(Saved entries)
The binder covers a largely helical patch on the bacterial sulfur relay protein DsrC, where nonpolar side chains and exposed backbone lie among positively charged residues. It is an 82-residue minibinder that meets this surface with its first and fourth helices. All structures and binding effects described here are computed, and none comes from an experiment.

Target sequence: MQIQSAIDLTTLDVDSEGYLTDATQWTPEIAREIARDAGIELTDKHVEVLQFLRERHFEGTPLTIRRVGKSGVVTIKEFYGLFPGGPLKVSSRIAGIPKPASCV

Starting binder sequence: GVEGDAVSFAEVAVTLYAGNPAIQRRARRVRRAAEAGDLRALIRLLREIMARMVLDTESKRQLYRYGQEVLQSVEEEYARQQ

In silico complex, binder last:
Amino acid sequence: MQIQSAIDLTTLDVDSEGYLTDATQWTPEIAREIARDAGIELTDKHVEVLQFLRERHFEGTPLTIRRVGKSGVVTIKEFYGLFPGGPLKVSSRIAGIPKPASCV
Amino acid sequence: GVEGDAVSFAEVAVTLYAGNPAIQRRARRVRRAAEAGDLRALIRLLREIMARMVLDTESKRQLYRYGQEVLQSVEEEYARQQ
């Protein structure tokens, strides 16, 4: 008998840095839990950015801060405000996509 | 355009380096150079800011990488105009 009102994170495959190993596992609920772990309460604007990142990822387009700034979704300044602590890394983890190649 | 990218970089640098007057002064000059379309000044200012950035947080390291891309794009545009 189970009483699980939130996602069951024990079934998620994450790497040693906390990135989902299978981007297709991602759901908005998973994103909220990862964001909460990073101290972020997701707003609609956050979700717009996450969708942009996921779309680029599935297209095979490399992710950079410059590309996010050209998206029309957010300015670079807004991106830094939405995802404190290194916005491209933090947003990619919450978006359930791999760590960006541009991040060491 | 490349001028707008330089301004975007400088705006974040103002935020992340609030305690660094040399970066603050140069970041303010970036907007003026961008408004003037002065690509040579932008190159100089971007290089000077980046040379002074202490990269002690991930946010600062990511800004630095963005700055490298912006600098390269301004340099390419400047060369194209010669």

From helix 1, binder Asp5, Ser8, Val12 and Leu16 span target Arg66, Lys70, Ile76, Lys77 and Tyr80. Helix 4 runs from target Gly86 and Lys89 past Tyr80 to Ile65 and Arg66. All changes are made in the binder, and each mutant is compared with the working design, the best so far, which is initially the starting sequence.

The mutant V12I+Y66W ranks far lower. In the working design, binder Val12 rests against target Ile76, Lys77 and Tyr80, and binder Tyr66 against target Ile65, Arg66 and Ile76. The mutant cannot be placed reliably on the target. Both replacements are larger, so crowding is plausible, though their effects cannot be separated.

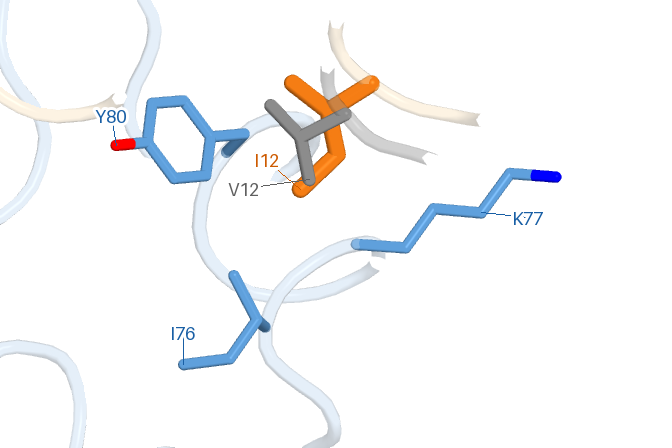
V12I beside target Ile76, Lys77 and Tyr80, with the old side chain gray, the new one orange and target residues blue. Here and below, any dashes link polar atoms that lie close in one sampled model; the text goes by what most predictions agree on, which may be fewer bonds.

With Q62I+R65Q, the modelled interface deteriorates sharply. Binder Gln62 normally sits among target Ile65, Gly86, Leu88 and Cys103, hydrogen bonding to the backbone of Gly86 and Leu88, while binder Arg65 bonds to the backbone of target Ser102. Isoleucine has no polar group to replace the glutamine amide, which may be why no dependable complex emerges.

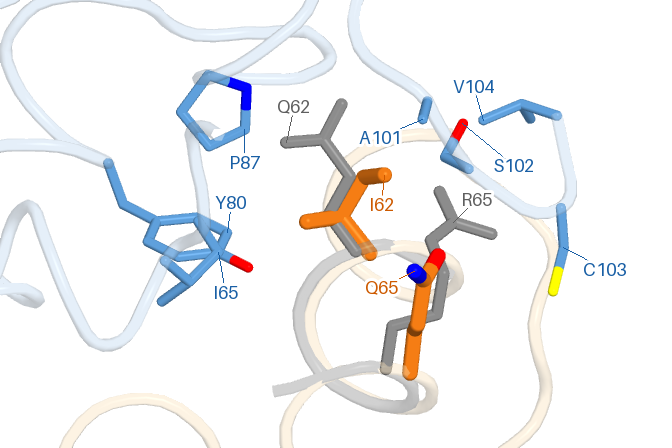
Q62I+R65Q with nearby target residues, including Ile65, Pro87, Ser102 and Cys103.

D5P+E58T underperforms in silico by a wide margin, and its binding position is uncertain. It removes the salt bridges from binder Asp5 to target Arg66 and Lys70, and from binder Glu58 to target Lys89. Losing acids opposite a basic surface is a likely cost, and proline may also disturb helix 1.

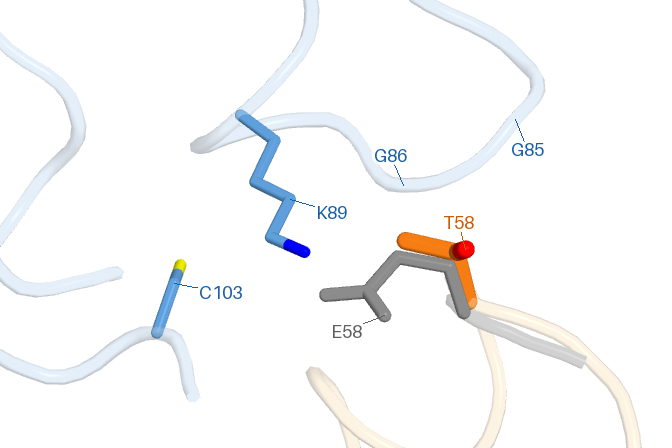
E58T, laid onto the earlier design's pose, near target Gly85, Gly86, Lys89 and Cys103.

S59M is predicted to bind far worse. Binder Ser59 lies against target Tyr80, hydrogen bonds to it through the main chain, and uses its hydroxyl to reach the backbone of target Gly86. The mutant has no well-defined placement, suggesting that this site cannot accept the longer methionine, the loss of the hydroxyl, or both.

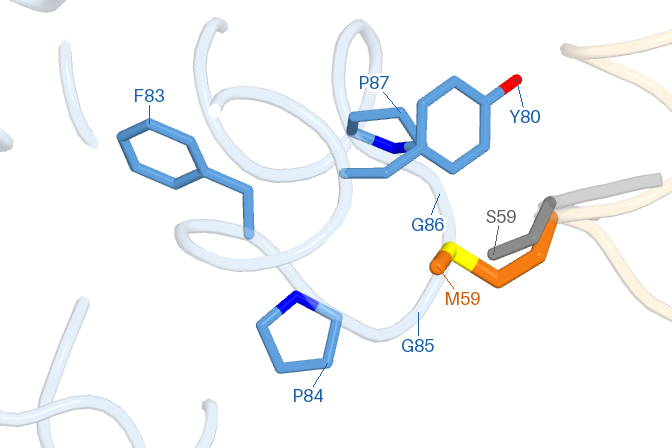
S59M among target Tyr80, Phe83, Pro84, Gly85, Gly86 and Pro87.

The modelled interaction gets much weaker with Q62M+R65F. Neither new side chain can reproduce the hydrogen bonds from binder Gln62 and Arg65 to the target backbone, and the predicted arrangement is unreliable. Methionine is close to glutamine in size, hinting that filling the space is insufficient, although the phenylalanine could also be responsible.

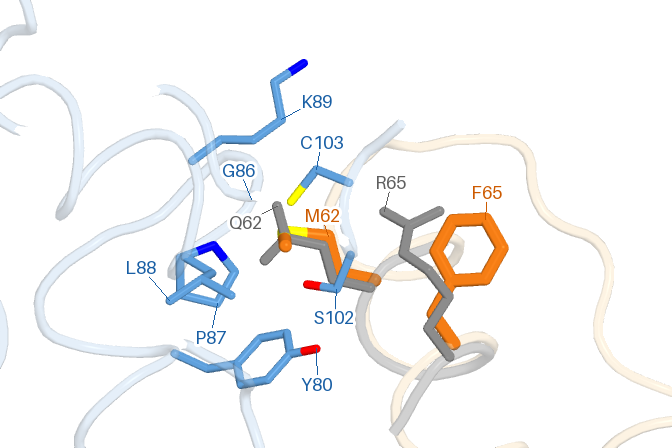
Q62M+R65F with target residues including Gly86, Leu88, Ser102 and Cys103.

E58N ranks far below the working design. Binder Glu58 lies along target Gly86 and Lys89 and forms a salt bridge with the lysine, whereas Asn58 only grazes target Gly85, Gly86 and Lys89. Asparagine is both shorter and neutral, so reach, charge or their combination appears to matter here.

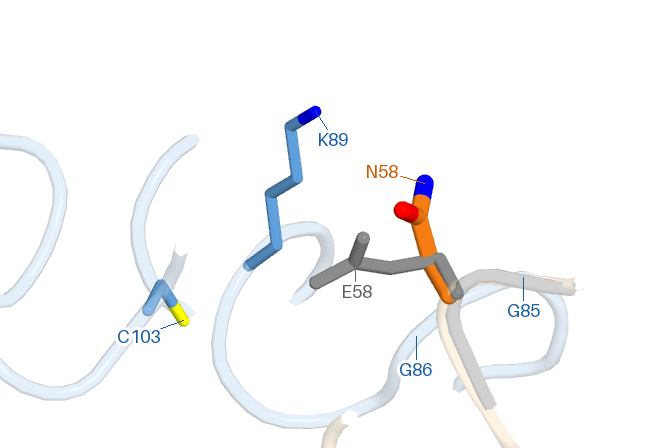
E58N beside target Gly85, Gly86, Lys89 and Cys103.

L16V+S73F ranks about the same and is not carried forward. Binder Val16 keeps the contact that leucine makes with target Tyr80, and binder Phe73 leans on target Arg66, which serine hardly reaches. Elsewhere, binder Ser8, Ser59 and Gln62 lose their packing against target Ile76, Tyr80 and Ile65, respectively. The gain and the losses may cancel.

...

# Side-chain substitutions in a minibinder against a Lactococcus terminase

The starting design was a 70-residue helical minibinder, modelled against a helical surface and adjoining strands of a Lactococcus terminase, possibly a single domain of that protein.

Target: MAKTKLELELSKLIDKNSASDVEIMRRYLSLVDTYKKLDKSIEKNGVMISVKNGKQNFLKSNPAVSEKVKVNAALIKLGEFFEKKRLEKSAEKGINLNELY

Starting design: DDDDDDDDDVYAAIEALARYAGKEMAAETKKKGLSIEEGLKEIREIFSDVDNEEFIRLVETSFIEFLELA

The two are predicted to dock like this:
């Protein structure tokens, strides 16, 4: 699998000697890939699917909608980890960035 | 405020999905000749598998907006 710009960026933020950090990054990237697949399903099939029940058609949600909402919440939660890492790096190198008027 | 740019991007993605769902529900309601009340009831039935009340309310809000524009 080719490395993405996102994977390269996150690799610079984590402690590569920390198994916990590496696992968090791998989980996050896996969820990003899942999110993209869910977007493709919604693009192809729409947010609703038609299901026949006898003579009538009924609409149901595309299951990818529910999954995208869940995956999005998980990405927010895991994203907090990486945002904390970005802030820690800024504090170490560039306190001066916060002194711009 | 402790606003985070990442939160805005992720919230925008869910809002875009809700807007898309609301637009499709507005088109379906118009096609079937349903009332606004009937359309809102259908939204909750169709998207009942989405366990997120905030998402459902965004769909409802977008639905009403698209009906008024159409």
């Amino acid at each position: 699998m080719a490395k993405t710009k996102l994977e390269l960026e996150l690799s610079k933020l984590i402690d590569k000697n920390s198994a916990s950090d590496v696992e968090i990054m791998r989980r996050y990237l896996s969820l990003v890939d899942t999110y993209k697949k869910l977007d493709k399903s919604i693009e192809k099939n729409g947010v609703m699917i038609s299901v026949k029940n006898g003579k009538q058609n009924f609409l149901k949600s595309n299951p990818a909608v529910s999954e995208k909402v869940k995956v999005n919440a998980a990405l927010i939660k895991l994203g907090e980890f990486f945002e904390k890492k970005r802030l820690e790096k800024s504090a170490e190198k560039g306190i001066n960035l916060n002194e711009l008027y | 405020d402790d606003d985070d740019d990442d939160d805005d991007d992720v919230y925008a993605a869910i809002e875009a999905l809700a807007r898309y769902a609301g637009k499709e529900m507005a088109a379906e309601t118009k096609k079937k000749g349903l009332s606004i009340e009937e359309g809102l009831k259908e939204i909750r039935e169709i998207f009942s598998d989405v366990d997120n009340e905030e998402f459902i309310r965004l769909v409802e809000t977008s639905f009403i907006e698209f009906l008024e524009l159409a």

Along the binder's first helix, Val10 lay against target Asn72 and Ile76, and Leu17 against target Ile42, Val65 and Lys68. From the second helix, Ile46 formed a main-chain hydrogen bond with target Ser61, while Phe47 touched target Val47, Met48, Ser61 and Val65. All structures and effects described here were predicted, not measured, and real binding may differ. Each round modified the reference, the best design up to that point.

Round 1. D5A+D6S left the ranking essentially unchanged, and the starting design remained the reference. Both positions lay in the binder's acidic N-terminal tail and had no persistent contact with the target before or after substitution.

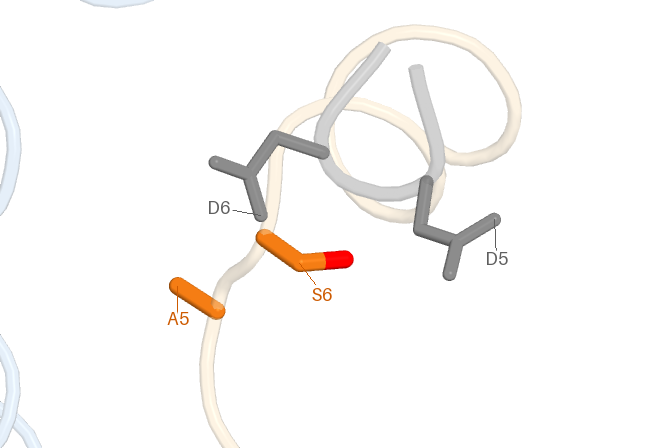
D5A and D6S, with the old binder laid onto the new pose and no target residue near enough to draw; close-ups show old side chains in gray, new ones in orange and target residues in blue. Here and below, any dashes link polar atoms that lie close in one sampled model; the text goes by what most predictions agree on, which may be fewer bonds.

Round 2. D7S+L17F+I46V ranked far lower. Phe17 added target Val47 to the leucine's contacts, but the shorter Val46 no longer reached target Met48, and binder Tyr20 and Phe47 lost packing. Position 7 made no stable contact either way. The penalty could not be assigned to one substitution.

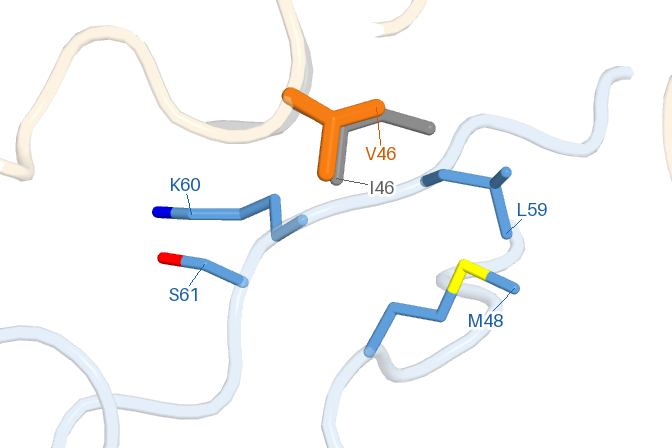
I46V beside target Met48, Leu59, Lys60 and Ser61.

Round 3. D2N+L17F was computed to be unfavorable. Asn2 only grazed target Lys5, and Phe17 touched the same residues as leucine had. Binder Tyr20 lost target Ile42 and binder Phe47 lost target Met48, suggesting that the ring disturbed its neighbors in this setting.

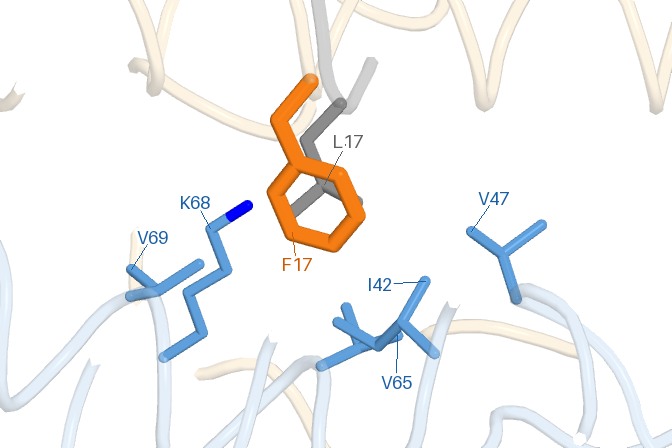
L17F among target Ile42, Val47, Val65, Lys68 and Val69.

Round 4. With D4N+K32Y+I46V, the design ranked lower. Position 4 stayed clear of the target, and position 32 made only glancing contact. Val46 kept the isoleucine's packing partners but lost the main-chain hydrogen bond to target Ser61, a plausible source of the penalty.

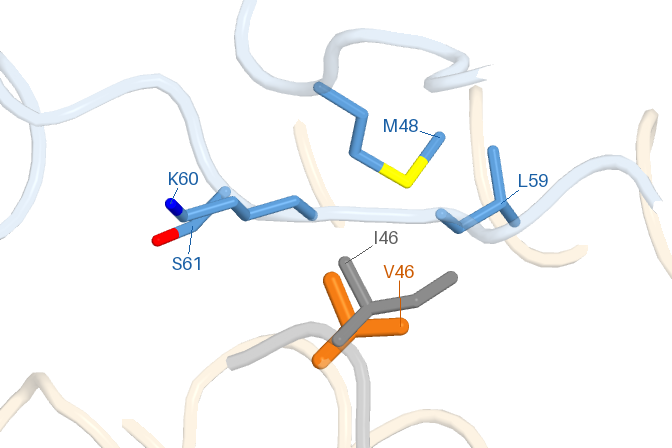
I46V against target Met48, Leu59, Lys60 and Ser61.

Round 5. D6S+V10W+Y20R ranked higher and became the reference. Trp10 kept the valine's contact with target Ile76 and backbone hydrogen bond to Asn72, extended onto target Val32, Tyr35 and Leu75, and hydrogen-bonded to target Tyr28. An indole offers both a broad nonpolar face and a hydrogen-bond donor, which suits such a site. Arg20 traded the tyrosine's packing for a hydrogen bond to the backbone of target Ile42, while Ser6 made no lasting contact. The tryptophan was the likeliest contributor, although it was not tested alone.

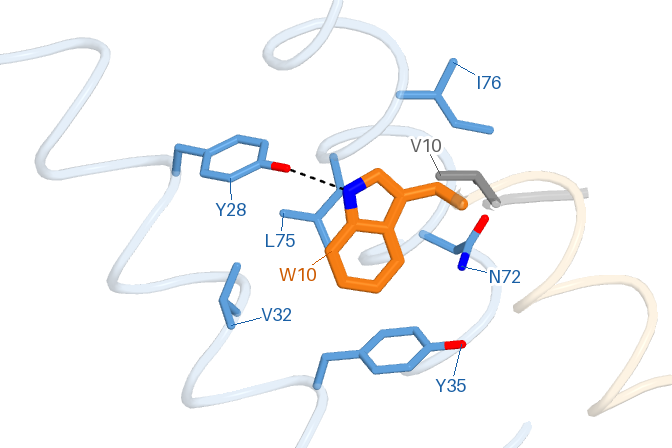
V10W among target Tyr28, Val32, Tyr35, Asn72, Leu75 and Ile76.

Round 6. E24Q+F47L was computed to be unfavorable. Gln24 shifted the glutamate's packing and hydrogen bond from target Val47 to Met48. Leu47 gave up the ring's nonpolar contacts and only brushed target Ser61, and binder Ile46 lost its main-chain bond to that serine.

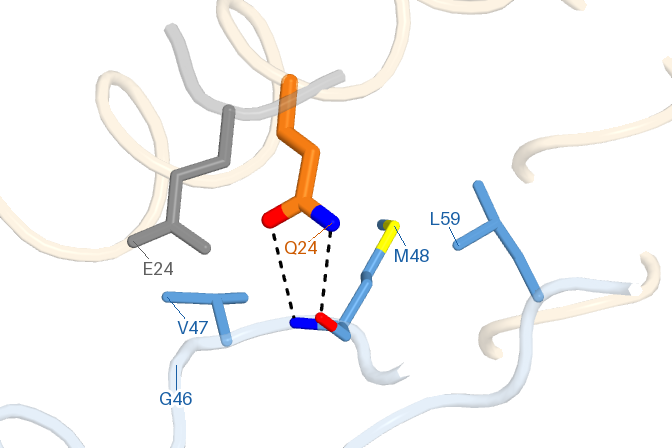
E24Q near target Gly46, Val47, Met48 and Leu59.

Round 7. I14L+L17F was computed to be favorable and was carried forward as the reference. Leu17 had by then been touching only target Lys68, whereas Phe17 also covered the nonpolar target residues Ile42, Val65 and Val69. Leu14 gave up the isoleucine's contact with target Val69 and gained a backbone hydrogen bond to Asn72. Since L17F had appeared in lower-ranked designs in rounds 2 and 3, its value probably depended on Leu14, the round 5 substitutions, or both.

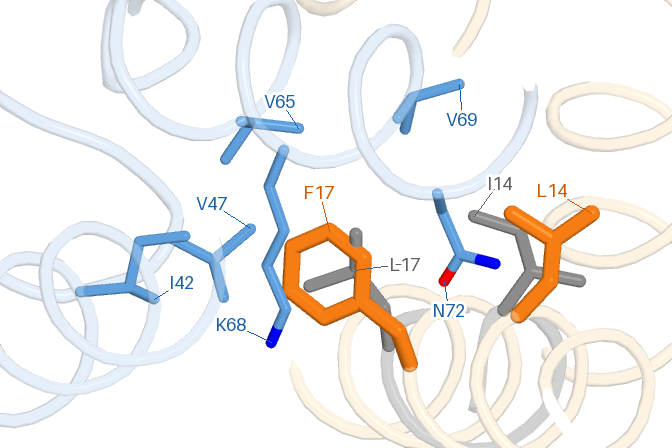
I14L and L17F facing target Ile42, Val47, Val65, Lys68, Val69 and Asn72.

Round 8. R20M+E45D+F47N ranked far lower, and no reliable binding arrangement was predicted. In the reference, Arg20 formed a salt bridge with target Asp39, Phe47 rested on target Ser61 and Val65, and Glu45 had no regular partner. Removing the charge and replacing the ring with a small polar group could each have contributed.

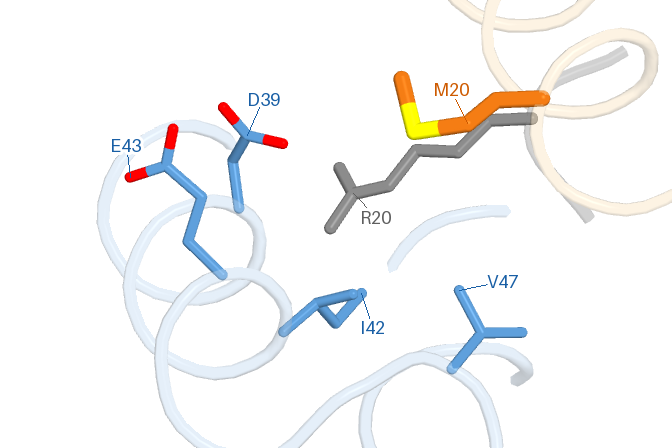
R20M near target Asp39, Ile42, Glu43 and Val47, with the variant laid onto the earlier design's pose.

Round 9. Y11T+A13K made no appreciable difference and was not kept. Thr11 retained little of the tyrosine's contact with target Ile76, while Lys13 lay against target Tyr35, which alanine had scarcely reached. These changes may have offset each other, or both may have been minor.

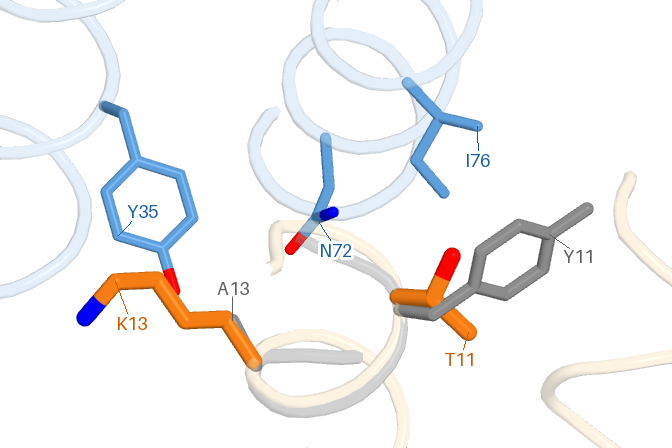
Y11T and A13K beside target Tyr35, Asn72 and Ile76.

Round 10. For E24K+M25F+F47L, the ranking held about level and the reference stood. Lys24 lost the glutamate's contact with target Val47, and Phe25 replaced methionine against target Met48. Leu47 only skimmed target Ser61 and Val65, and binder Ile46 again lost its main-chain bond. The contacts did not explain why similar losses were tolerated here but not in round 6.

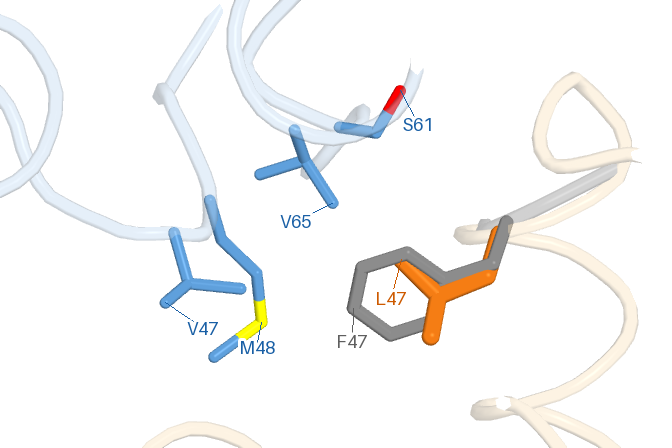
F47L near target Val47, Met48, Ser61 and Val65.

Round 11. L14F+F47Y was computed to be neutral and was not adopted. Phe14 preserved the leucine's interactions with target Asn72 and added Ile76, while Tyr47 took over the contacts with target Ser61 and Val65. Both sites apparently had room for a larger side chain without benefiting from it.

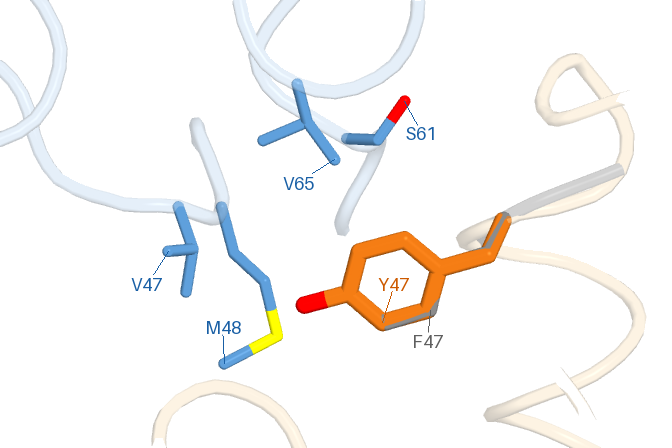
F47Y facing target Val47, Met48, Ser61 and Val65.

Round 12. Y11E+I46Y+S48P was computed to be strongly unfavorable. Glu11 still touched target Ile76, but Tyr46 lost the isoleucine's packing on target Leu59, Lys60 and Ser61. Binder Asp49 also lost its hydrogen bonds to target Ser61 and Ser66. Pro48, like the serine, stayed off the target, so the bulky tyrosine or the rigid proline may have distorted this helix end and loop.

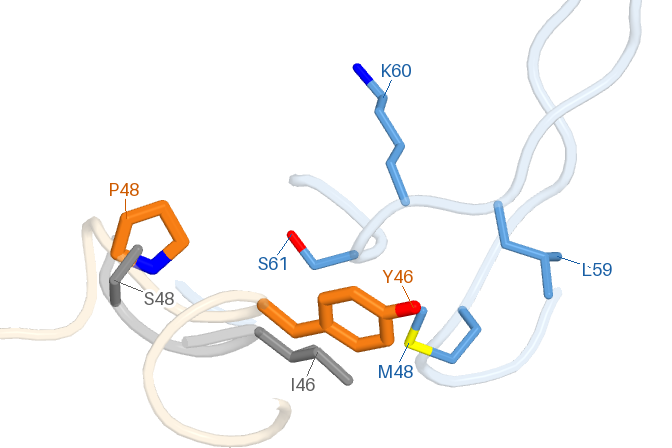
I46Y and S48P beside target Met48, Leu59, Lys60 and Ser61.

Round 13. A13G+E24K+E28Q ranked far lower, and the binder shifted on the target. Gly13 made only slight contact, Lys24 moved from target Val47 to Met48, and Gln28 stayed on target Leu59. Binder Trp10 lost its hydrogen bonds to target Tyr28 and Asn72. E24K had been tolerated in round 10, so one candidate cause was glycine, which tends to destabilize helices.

◆ **Problem description**:
Using the records above, count the lines containing "shorter". Give no words besides the number.

◆ **Worked solution**:
2